Reference id: OSR17/2010
Publication type: statistical release
Publication data: underlying statistical data
Release date: 22 July 2010
Coverage status: final
Publication status: published
This statistical release presents data collected from local safeguarding children boards (LSCBs) in England. The data collection was introduced from 1 April 2008 and is designed to collect information on the number of child deaths which have been reviewed by child death overview panels (CDOPs) on behalf of their LSCBs, and the number of these cases which were assessed as being preventable child deaths.
This second year of collection includes reviews completed between 1 April 2009 and 31 March 2010 and also includes additional optional information provided by CDOPs (for example, the age, gender and cause of death of the child deaths which have been reviewed).
The first data collected from CDOP on the reviews completed between 1 April 2008 and 31 March 2009 can be found in ‘Preventable child deaths in England: year ending 31 March 2009’.

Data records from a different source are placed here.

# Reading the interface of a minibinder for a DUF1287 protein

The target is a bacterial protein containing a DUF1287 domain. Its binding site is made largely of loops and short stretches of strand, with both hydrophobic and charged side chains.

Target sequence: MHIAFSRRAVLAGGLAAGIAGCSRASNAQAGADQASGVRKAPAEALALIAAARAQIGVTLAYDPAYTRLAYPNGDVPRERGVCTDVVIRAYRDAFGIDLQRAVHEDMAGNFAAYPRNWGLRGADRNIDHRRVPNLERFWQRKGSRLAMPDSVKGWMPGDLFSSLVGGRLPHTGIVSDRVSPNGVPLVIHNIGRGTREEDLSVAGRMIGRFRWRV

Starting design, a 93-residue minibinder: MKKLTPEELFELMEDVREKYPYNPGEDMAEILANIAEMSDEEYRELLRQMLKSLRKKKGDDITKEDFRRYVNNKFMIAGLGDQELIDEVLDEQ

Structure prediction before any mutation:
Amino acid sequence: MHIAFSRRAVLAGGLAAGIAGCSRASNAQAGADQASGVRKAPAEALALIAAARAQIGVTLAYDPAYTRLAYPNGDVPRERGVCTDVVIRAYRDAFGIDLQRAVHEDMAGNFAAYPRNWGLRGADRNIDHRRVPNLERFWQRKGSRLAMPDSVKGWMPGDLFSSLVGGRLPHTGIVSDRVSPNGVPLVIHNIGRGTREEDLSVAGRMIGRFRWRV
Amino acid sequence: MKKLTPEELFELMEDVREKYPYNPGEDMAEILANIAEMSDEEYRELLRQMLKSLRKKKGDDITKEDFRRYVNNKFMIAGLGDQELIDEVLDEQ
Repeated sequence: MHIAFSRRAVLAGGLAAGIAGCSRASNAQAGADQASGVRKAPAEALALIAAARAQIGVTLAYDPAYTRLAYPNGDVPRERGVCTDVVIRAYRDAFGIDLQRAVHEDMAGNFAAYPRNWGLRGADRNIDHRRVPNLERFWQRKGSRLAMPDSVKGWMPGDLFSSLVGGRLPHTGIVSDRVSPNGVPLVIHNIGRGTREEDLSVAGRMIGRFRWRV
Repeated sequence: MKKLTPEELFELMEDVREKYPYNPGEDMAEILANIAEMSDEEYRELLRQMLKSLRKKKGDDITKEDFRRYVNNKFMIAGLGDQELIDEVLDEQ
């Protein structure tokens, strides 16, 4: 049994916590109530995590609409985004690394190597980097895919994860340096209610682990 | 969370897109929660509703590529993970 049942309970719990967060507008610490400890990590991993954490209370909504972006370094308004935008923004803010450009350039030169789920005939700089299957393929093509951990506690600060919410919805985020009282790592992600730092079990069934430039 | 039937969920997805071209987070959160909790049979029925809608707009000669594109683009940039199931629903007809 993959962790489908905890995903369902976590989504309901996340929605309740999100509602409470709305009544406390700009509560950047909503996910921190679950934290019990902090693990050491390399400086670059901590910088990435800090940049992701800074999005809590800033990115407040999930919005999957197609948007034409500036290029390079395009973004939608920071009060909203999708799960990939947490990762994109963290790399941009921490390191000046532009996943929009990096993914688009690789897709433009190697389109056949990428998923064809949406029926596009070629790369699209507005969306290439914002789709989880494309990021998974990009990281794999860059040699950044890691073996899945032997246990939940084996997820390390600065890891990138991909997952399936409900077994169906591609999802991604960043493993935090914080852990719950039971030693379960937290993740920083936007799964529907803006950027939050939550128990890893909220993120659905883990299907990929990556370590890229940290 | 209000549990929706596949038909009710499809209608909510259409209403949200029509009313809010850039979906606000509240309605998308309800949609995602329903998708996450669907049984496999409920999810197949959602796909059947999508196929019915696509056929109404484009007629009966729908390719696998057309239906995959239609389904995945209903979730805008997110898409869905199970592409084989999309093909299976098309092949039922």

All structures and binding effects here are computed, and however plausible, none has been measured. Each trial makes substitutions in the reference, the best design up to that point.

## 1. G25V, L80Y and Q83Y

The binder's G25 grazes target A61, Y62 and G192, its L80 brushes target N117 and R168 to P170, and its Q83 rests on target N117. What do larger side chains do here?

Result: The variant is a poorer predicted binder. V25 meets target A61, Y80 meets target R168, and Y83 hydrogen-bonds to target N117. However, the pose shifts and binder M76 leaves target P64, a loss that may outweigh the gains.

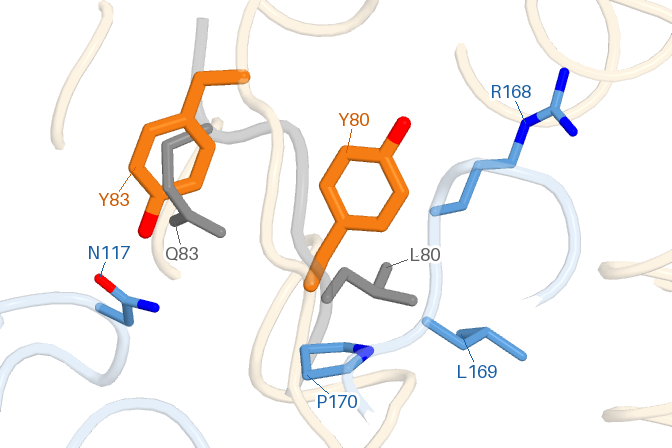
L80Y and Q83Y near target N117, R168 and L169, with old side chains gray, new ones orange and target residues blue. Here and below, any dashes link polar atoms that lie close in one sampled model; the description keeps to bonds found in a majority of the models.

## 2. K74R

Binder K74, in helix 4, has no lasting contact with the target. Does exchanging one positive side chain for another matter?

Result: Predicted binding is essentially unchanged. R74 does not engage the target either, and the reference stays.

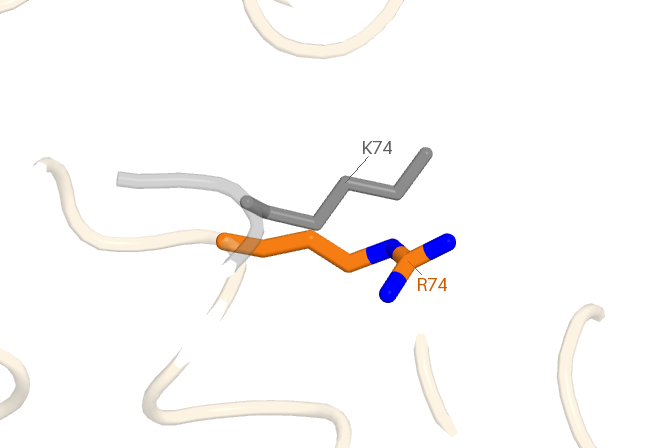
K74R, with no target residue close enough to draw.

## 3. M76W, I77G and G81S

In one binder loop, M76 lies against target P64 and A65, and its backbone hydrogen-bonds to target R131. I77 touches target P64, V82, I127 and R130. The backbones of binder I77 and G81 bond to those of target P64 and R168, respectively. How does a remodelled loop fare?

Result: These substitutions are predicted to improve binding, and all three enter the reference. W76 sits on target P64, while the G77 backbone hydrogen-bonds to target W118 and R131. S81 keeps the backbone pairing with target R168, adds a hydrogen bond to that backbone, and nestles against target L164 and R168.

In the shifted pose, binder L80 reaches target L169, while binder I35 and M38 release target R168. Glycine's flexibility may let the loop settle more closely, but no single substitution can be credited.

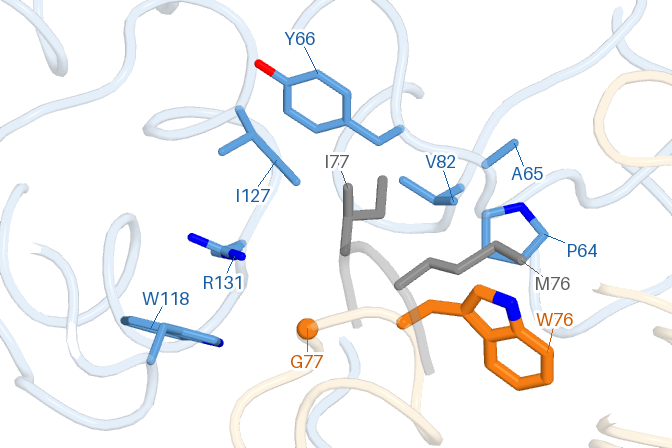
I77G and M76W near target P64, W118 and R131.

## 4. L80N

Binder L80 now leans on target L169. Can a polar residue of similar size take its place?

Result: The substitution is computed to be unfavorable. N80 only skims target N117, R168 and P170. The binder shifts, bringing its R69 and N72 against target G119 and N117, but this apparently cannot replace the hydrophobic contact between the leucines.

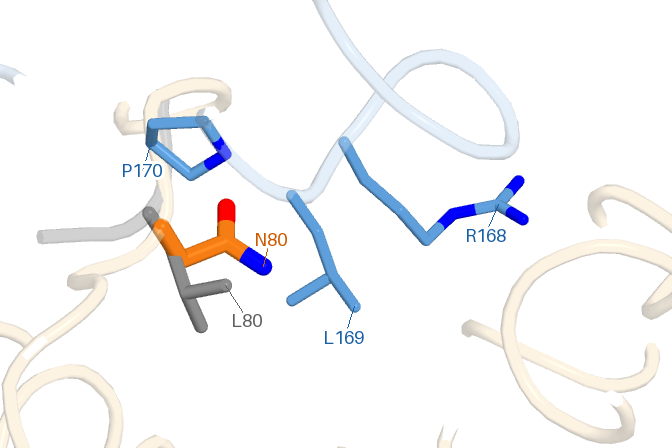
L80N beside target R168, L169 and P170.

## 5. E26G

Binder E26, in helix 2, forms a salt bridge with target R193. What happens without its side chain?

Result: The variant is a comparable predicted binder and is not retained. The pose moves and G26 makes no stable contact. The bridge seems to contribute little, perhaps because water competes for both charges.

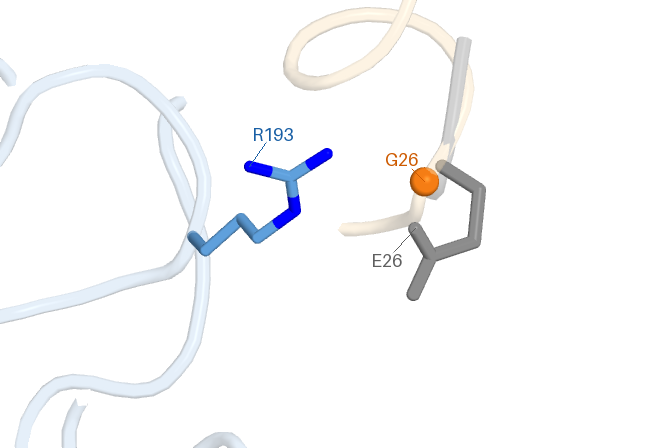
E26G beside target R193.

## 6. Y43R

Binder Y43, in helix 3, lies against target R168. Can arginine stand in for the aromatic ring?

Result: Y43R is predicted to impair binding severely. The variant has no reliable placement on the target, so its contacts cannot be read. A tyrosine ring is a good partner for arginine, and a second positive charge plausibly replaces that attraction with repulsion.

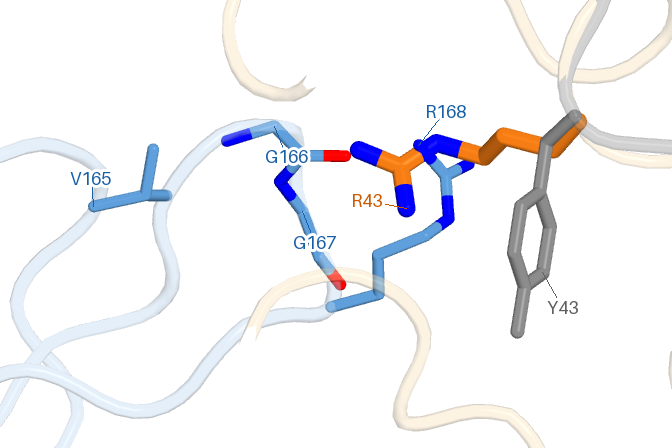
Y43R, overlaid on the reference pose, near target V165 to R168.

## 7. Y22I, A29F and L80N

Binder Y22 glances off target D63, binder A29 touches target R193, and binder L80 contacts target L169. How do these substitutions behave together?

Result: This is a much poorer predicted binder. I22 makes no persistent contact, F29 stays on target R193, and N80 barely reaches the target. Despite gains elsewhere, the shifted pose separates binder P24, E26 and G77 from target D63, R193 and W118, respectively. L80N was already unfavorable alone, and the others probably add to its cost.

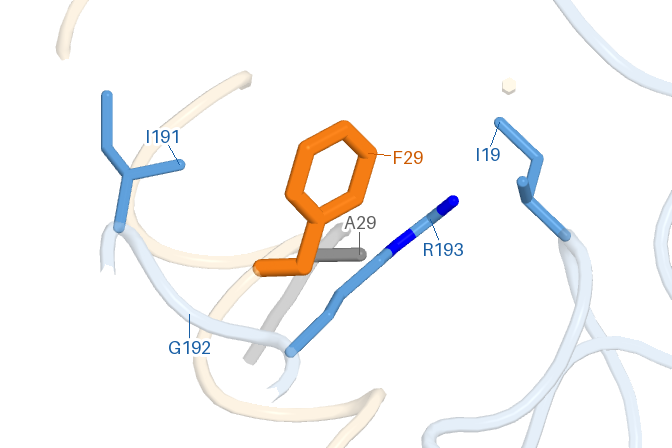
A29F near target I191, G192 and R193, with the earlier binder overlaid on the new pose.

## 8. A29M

- 3,450 child death reviews were completed by Child Death Overview Panels (CDOPs) in the year ending 31 March 2010
- of the child death reviews completed in the year ending 31 March 2010, 150 were assessed as preventable
- each year there are approximately 5,000 child deaths registered in England, so approximately 10,000 children have died since the statutory responsibility to review child deaths was introduced on 1 April 2008. Approximately 57% of these child deaths had their child death review completed by 31 March 2010
- voluntary data indicates that the majority of deaths which were assessed as preventable in the year ending 31 March 2010 were due to trauma and other external factors (54%). And the most common event which resulted in the death being assessed as preventable was a road traffic accident (representing over a quarter of all preventable child deaths)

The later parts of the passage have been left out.